### What you will do:
Every line from the one with "Predict how the" through the last line below should be repeated exactly; pictures stay out of the copy.

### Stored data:
◇ ◇ ◇ ◇ ◇

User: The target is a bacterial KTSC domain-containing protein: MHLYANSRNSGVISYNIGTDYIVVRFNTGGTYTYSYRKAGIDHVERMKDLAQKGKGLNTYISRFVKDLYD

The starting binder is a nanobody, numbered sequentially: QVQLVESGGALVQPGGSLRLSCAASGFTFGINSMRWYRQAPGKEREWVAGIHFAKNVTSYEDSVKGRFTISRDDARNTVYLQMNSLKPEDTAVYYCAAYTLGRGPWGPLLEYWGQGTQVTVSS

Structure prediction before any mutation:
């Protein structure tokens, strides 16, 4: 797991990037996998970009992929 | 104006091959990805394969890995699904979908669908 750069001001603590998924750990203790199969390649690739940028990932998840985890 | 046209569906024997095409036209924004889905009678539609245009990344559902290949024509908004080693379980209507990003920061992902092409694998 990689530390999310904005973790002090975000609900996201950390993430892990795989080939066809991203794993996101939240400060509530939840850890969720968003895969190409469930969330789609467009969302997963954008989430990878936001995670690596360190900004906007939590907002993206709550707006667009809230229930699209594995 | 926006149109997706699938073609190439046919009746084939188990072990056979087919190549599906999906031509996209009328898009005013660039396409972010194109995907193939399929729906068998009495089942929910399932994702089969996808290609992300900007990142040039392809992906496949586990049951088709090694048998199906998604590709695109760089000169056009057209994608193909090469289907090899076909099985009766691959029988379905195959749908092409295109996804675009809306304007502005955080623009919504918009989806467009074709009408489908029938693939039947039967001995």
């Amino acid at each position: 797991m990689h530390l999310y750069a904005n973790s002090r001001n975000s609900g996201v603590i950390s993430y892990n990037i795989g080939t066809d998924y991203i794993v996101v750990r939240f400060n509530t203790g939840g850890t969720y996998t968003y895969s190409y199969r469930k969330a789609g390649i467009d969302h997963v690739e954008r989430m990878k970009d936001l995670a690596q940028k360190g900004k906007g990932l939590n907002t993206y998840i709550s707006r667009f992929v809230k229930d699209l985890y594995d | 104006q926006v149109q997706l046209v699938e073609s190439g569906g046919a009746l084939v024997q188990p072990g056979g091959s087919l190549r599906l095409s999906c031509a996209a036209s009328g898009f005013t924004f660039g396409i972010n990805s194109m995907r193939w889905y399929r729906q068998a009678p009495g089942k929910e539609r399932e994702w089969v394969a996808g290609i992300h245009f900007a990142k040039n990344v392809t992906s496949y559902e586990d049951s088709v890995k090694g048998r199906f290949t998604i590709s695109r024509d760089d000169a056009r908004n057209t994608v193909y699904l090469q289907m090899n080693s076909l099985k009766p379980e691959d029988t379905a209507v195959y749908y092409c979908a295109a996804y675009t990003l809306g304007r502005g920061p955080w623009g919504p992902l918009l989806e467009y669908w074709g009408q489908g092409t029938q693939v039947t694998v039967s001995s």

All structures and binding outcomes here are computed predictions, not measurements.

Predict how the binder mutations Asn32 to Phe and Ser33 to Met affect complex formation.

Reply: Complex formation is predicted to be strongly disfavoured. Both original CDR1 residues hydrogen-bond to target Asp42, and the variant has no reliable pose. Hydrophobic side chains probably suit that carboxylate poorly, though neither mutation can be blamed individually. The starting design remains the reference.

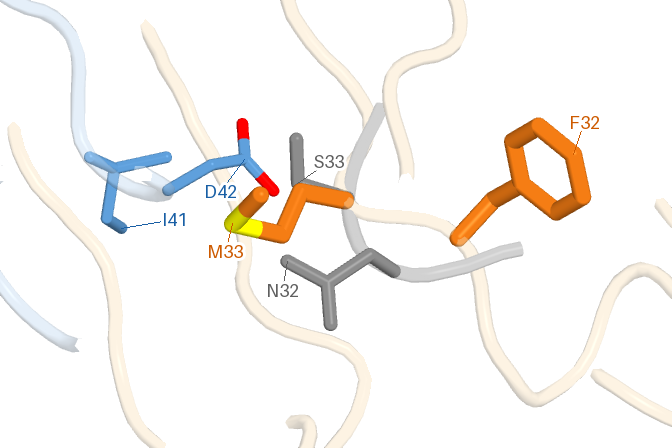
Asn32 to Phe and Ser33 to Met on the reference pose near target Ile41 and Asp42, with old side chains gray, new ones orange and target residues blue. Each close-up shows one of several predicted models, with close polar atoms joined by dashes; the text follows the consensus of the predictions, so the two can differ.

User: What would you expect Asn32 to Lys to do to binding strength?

◇ ◇ ◇ ◇ ◇

### Answer:
Predict how the binder mutations Asn32 to Phe and Ser33 to Met affect complex formation.

Reply: Complex formation is predicted to be strongly disfavoured. Both original CDR1 residues hydrogen-bond to target Asp42, and the variant has no reliable pose. Hydrophobic side chains probably suit that carboxylate poorly, though neither mutation can be blamed individually. The starting design remains the reference.

Asn32 to Phe and Ser33 to Met on the reference pose near target Ile41 and Asp42, with old side chains gray, new ones orange and target residues blue. Each close-up shows one of several predicted models, with close polar atoms joined by dashes; the text follows the consensus of the predictions, so the two can differ.

User: What would you expect Asn32 to Lys to do to binding strength?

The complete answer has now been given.